Tyrone does not have much call for God, though he likes and takes comfort that his wife, the oh-so-ironically named Delilah, will say a prayer for him now and again. One of the most poignant moments in the film is when Delilah must decide between what her heart or what her head tells her is true about God. Lisa Gay Hamilton gives a performance that perfectly complements Glover’s and the two are able to convey an easy comfort with and around each other than explains a large part of how their characters’ respective spirits have not been soured by a life of hard circumstances.
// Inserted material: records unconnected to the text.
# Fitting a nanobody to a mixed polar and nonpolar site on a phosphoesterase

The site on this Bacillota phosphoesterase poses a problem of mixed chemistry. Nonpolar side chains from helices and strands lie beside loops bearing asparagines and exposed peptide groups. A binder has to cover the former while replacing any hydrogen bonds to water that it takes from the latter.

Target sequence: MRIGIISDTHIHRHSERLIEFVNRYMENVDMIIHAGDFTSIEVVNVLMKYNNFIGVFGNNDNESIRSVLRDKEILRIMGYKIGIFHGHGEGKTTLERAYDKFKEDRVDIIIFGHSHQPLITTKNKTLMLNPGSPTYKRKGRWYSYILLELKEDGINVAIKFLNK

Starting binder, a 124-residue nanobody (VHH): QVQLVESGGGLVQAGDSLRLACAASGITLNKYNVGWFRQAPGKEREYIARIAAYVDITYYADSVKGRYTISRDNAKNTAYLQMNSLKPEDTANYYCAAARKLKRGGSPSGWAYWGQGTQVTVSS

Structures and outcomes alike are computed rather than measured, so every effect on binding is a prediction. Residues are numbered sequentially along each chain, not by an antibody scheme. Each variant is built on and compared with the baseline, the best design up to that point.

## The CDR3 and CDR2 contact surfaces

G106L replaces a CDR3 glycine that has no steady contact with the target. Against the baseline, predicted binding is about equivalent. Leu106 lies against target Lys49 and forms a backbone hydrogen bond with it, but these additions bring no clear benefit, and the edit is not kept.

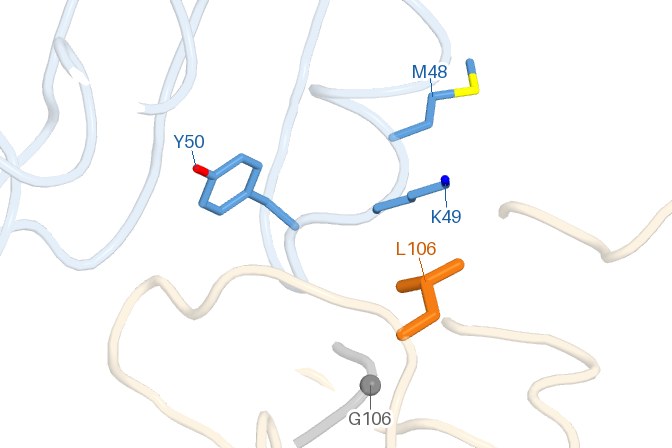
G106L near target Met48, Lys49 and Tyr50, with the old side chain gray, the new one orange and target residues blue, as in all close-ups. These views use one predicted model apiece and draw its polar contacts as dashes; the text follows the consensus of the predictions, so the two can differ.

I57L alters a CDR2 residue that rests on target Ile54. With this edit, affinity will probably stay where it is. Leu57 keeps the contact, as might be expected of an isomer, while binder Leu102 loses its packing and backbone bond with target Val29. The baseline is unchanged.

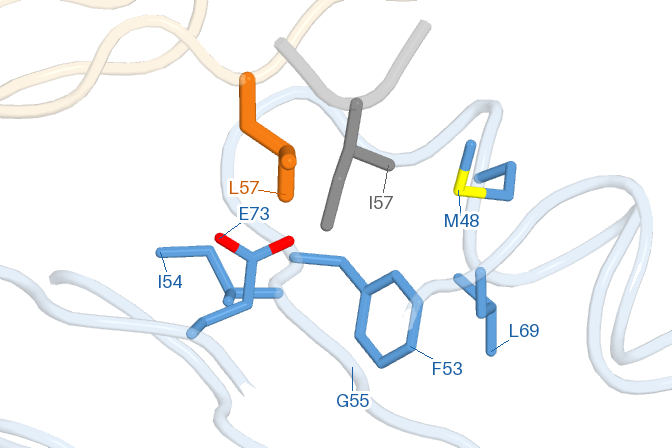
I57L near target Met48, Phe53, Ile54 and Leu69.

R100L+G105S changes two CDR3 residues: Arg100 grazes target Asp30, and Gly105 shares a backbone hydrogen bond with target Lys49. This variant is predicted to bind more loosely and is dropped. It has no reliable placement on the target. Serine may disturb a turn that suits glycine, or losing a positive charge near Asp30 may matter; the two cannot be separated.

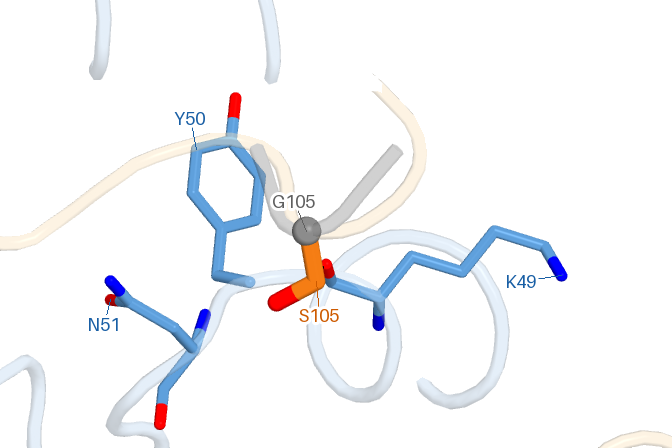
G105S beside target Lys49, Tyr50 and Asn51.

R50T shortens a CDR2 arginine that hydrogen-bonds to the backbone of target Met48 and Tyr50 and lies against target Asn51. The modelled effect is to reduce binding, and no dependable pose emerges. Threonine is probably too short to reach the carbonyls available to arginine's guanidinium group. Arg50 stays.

Last year, in the wake of Kurt Vonnegut’s death, one of my students asked me who I considered the greatest living American writer. I rounded up and suggested the usual suspects—Philip Roth, Toni Morrison, Thomas Pynchon, John Updike—but if she asked me today, I’m not sure I wouldn’t be tempted to nominate Sayles for that honor. American prose literature has (to a certain extent) always been fractured into and by regionalism to such an extent that it is hard to name authors who are quintessentially American. Hawthorne belongs first to Puritan New England and only second to the rest of us. Faulkner and O’Connor represent the South but leave large portions of the country undocumented. Hemmingway and James always seem to have one eye on the rest of the world and how America interacts with it. Twain, perhaps, has characters that are mythic enough to embody America and not just some part of it, but his critical reputation is largely the result of only one of his works.
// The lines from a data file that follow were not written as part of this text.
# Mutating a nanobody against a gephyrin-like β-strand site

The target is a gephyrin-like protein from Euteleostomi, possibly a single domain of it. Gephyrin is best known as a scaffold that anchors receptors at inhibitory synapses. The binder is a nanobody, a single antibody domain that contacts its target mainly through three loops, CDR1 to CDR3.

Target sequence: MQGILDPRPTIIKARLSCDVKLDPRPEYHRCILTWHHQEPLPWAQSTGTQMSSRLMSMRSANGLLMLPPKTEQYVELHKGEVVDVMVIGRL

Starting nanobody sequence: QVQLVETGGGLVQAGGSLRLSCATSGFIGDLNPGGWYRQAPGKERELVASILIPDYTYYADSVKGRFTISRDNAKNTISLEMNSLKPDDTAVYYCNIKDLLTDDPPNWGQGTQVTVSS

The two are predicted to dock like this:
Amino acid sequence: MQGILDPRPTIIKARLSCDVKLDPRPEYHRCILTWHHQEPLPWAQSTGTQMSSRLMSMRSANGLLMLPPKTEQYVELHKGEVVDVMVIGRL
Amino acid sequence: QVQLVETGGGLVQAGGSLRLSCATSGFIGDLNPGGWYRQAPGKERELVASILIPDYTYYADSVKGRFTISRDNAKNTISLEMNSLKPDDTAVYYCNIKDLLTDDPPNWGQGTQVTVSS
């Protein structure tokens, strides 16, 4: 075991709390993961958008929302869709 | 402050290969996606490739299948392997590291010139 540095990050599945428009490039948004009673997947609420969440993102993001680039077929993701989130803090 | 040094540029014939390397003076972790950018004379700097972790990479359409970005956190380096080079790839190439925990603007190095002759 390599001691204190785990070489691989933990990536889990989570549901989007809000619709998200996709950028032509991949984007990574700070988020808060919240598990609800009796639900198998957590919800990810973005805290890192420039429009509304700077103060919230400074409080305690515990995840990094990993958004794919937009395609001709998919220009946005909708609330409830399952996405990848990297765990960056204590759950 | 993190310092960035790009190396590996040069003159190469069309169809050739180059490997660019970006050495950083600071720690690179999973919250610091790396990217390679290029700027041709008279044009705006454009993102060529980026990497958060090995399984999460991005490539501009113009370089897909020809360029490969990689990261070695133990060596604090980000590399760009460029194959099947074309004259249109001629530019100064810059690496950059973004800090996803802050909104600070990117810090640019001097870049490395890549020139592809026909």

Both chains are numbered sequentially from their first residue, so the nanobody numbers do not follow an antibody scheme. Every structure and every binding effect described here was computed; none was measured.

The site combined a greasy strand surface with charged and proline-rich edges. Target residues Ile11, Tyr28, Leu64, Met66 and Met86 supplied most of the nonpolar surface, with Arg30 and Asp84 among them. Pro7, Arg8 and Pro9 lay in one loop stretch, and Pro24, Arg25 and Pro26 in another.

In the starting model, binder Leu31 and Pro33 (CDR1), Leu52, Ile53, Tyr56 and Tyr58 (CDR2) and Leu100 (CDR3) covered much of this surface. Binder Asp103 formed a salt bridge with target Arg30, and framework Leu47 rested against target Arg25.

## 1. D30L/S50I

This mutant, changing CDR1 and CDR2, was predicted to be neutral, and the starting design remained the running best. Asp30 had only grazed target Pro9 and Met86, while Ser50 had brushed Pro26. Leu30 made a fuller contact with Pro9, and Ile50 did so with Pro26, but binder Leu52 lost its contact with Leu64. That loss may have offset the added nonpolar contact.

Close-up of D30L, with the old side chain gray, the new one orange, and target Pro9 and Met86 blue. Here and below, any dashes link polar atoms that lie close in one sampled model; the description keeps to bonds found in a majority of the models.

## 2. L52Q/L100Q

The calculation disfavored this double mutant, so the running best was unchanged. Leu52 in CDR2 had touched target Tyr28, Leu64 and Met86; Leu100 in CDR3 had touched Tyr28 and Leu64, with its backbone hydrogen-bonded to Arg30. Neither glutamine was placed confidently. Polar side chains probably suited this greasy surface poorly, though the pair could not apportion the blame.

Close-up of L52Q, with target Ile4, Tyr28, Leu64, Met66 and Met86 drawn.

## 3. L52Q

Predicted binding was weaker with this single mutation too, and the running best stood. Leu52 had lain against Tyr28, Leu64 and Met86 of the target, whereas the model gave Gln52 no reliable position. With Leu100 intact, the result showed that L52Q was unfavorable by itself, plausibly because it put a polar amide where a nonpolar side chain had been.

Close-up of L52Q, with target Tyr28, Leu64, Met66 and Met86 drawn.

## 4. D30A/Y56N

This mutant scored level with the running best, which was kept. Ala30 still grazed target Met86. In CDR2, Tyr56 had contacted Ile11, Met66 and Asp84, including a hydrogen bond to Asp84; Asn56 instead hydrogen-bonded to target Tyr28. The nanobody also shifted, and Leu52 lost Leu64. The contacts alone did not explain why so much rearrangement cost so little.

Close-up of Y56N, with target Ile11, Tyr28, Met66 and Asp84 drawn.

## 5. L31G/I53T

By way of comparison, consider the scope of Sayles’s work. We have the West (“Lone Star”) and the South (“Sunshine State”). We have the rural (“Honeydripper”), the urban (“City of Hope”; “The Brother from Another Planet”), and the wilderness (“Limbo”). We see characters abroad (“Casa de los Babys” and the tourists in “Men With Guns”) and provincially tied to one place (“Passion Fish”). We see black and white, men and women, lesbian (“Lianna”) and straight, the privileged wealthy (“Eight Men Out” and “Casa de Los Babys) and the struggling poor (“Matewan”). We see people with honest faith (“Matewan”) and honest doubt (“Passion Fish”), sometimes in the same film (“Honeydripper”). And I haven’t even mentioned the work he has contributed to films he did not direct.
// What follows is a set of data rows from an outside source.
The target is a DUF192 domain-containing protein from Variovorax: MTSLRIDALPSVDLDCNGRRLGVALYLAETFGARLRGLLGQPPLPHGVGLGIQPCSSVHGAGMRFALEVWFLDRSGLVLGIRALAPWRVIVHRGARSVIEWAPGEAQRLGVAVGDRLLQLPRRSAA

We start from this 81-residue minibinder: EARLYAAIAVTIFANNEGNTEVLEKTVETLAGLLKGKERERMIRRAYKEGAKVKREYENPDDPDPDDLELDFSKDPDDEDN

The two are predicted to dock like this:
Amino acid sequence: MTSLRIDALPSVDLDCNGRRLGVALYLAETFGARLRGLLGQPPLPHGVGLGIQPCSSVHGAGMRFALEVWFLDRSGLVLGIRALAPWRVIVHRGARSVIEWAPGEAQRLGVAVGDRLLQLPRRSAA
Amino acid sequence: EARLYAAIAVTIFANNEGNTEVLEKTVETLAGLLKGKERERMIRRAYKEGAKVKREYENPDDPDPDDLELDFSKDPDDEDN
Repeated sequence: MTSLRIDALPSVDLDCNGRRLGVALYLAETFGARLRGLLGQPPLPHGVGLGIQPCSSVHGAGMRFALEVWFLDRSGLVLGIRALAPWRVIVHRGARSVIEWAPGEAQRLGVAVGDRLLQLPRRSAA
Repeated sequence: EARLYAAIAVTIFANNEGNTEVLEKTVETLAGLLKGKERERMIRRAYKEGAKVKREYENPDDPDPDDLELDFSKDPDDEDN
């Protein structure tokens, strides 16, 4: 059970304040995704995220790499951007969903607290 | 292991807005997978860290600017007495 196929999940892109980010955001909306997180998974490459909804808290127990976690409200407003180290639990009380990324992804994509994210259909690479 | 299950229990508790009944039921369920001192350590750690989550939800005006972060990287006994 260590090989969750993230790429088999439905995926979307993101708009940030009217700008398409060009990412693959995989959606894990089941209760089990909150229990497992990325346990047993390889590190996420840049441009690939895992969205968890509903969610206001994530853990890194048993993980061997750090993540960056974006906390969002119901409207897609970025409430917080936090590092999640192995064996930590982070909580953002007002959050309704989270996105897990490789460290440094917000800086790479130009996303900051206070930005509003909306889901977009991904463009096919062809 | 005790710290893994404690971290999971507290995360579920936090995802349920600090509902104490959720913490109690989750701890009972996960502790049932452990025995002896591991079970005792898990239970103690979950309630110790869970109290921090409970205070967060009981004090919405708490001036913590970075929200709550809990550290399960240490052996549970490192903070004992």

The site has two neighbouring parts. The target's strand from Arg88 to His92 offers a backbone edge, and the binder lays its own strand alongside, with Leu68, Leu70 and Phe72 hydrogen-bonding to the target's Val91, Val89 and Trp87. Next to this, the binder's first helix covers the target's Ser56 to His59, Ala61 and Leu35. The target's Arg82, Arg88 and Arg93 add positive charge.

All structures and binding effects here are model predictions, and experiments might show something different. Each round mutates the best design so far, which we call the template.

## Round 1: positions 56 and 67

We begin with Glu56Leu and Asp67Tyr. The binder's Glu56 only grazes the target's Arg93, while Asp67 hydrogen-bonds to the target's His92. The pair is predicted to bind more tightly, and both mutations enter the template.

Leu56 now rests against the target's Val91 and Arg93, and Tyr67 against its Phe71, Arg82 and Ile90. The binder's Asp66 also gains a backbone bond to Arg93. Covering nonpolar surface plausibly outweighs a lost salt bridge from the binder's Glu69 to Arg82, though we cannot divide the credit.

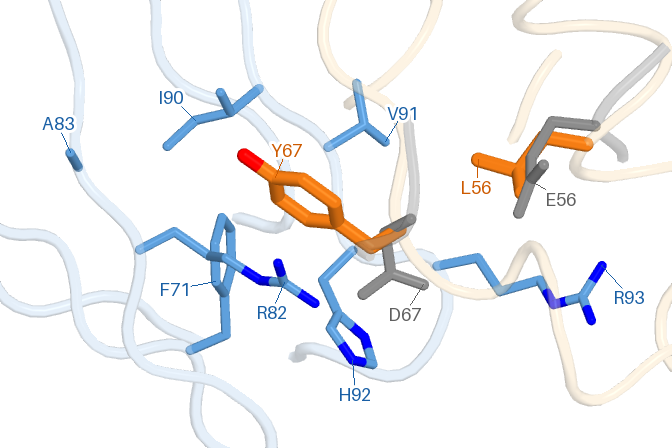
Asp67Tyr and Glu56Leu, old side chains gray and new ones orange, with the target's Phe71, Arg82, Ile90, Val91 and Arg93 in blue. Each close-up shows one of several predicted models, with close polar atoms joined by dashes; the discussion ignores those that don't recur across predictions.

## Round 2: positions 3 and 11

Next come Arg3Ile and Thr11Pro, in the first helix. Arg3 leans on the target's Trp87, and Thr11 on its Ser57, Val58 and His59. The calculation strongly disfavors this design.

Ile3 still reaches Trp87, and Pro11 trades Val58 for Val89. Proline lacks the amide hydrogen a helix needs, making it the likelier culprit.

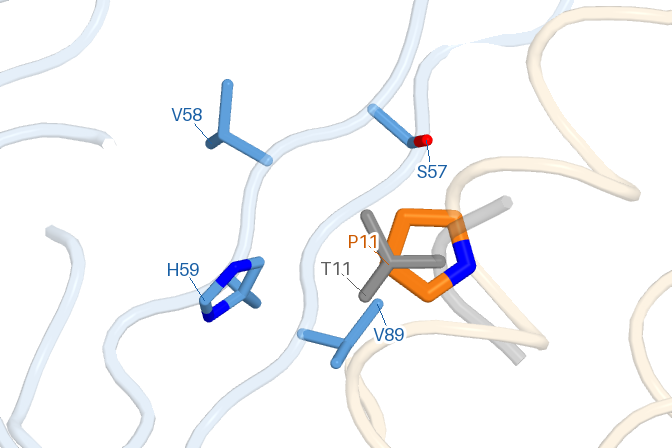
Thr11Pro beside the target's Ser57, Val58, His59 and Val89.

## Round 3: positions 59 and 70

Despite this range of subjects, Sayles’s ear for dialogue and human interaction almost never rings false. “He could play mud if you gave him a beat” Purvis says of a mythical first African-American with music in his bones. Sayles might not be able to get music from mud, but, like Walt Whitman, he can hear the varied carols of America singing. Given the performances of Glover, Hamilton, Charles S. Dutton, and Stacey Keach in addition to a soundtrack that positively pops, “Honeydripper” may be one of Sayles’ most accessible films, and it is to his credit that Sayles has managed to craft a film that may be a bit more commercially successful than some of his others without compromising or dumbing down his material.

In a summer and autumn in which the film world has lost two of its living legends, Ingmar Bergman and Michelangelo Antonioni, let us resolve to enjoy and appreciate the giants who still walk… and sing… and write… and film… among us.

My Grade: A

Kenneth R. Morefield is an Assistant Professor of English at Campbell University in Buies Creek, North Carolina.